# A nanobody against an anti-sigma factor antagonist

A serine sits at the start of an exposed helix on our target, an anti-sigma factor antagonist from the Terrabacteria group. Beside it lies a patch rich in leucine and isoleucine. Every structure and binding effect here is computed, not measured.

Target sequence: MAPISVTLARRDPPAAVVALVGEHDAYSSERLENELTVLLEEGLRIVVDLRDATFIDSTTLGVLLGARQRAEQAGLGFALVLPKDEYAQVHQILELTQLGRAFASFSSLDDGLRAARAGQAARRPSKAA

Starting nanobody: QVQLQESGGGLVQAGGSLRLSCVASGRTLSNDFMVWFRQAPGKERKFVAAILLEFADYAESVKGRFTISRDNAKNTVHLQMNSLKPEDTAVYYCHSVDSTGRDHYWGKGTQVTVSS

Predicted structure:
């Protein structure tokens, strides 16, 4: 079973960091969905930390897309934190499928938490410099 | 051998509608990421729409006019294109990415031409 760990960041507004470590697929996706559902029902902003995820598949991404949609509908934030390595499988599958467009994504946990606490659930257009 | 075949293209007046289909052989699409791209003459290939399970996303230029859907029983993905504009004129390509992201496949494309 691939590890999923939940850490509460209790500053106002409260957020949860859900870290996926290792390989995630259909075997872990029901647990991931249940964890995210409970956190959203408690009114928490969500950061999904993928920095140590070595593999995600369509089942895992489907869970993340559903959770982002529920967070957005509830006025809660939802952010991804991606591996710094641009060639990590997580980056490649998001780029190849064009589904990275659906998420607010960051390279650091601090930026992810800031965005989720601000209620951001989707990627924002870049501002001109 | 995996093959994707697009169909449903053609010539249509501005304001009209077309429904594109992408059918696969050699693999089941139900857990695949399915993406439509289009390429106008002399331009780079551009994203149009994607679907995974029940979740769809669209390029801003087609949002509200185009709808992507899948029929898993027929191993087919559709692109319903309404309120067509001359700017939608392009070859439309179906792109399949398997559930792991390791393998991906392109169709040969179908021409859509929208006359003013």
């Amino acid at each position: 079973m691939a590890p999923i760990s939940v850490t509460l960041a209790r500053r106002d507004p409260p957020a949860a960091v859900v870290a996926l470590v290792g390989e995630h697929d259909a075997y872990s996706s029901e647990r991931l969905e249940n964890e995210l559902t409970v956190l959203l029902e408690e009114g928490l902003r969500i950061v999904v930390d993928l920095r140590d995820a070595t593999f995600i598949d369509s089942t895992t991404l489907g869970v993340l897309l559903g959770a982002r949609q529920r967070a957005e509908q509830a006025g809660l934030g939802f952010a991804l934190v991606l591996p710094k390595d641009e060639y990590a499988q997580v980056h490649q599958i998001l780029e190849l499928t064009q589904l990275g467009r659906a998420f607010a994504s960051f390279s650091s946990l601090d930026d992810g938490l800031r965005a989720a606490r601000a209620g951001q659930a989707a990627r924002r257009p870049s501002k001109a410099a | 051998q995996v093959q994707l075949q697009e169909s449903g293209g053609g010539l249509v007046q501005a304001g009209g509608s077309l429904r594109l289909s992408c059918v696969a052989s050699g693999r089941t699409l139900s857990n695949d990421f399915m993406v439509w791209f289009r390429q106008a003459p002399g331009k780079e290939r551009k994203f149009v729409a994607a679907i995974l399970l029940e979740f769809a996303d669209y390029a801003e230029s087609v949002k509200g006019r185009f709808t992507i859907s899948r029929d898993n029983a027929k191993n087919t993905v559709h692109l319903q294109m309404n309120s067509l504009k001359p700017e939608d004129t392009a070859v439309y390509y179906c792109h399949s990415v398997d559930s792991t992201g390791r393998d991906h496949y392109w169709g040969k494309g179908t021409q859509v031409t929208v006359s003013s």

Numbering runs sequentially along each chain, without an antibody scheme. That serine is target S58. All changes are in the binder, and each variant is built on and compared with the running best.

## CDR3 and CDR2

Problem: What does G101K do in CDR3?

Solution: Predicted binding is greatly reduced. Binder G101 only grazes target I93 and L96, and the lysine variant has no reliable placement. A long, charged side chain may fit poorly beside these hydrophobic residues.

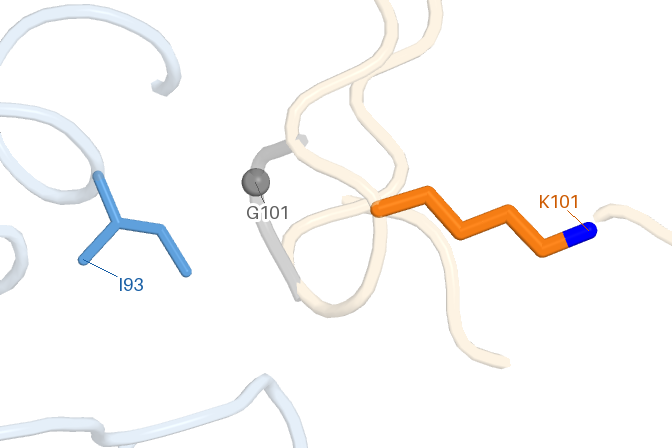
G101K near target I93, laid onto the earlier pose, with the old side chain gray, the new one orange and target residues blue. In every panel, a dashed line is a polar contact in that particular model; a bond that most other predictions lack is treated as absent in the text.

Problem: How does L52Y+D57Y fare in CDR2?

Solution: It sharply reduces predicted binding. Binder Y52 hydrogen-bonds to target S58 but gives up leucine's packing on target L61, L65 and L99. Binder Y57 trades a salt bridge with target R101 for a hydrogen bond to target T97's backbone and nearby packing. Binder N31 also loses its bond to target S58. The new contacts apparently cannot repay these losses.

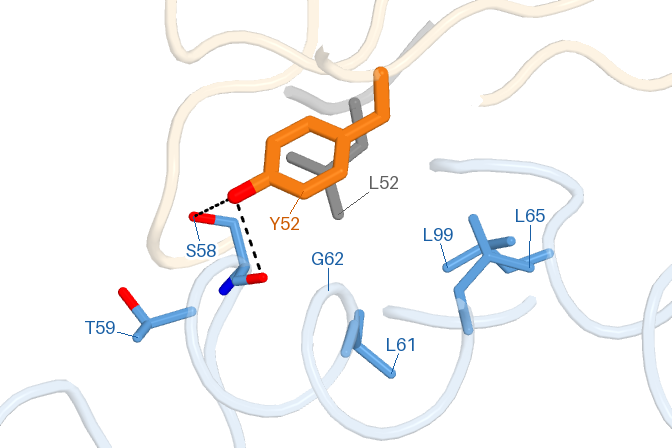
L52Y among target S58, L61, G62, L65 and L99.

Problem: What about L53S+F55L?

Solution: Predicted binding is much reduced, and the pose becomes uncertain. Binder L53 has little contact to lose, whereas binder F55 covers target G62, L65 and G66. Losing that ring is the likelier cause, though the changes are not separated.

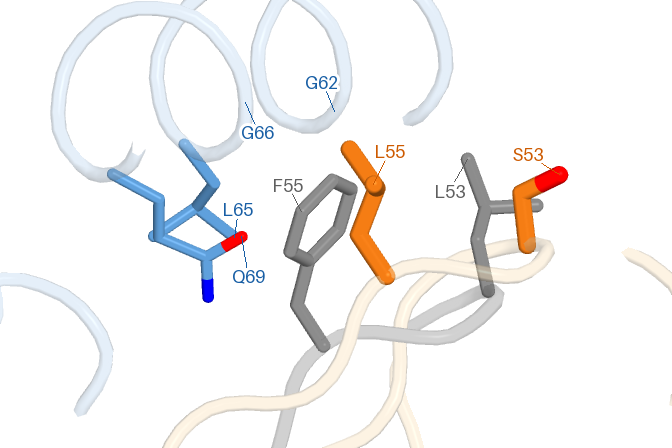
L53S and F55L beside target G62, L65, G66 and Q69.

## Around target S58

--------------------

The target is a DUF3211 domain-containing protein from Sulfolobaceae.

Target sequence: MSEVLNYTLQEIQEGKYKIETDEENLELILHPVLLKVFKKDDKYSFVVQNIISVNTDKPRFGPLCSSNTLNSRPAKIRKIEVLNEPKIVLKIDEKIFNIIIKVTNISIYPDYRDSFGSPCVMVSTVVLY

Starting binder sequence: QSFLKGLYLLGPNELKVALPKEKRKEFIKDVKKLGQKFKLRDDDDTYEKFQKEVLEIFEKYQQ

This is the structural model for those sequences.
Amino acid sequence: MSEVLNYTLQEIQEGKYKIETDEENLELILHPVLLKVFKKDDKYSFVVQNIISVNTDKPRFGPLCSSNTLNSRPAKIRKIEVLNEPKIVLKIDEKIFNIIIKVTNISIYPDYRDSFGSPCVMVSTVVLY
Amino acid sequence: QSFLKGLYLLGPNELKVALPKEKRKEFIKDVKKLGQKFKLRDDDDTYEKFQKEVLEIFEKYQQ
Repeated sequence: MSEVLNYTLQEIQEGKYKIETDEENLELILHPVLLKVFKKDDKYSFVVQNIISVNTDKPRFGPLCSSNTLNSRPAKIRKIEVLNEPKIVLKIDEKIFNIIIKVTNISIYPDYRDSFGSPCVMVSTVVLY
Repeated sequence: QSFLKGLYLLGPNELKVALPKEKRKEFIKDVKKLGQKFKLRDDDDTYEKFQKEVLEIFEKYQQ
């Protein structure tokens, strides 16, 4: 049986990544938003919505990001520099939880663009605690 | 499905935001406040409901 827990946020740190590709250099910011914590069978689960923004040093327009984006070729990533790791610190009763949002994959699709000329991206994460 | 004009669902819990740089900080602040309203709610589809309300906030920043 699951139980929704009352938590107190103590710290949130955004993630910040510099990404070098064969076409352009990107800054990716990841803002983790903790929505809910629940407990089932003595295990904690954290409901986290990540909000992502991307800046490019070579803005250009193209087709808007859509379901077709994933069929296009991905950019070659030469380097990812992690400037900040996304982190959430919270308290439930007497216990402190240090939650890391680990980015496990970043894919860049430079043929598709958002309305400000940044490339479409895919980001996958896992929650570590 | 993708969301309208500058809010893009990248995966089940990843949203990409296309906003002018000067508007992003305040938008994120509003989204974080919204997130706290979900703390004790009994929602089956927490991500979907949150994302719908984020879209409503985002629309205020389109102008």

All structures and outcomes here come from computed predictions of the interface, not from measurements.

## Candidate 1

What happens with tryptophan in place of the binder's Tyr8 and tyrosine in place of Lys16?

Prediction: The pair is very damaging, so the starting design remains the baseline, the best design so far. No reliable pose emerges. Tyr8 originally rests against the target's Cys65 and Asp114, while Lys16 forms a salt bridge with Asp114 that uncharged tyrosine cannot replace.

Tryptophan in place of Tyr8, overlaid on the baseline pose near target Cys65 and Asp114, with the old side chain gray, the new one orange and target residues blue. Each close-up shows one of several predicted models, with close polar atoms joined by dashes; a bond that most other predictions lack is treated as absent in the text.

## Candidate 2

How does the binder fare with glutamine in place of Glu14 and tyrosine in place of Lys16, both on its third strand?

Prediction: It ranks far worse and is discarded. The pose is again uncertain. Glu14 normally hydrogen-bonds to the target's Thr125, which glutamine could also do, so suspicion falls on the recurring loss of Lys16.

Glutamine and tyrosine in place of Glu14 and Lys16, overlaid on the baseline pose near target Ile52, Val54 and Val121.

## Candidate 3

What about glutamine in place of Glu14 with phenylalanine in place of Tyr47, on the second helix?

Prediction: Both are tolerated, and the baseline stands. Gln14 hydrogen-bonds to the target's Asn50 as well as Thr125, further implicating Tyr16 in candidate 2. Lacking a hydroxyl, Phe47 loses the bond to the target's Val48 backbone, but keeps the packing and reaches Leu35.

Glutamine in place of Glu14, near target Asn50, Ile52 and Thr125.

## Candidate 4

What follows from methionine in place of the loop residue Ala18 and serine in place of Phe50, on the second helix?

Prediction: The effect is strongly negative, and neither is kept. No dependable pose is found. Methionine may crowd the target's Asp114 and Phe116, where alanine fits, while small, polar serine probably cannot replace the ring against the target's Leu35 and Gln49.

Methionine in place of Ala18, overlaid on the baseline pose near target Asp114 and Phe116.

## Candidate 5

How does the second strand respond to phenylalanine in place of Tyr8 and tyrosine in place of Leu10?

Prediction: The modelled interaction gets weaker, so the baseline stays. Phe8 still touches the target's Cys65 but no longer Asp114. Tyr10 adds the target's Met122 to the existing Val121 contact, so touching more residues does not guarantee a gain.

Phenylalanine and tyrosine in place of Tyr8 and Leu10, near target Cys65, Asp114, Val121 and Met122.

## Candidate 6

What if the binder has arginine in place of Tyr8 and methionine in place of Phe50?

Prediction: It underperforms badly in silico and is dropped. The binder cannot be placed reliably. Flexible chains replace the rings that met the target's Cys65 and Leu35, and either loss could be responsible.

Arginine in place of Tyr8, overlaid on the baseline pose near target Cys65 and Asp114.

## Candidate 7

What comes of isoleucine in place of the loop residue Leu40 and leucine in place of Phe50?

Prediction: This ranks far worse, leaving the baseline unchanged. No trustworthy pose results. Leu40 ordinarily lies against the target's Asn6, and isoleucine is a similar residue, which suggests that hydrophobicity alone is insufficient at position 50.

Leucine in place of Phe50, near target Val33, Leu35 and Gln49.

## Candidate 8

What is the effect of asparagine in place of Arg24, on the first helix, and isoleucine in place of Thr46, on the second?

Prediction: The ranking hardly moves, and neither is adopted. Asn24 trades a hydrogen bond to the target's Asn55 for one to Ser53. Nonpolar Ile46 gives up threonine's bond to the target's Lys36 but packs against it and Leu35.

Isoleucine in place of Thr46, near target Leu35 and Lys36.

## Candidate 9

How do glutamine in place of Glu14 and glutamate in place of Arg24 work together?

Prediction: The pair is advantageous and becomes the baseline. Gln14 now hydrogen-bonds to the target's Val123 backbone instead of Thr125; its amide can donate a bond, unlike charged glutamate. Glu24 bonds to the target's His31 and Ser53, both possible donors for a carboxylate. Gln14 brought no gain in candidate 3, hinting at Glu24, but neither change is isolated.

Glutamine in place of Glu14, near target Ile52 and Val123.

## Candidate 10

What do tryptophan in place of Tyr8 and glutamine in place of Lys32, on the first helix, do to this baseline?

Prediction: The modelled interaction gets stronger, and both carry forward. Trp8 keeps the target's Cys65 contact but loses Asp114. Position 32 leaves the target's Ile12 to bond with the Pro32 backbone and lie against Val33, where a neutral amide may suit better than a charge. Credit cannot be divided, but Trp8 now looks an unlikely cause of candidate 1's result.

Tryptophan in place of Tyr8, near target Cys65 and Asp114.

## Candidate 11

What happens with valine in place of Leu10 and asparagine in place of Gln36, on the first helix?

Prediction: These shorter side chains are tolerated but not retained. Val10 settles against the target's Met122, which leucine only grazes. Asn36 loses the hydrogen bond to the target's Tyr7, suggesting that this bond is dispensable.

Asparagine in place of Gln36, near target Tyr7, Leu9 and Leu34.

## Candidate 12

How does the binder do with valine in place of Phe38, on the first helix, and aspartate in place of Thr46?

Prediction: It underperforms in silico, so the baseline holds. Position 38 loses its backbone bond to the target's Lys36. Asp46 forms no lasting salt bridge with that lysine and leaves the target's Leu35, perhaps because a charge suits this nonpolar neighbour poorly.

--------------------

REQUIRED ACTION. Give again exactly, and only, the lines above starting at the one with "Asparagine in place of Gln36, near" and ending at the one with "Prediction: It underperforms in".

OUTPUT BELOW.
Asparagine in place of Gln36, near target Tyr7, Leu9 and Leu34.

## Candidate 12

How does the binder do with valine in place of Phe38, on the first helix, and aspartate in place of Thr46?

Prediction: It underperforms in silico, so the baseline holds. Position 38 loses its backbone bond to the target's Lys36. Asp46 forms no lasting salt bridge with that lysine and leaves the target's Leu35, perhaps because a charge suits this nonpolar neighbour poorly.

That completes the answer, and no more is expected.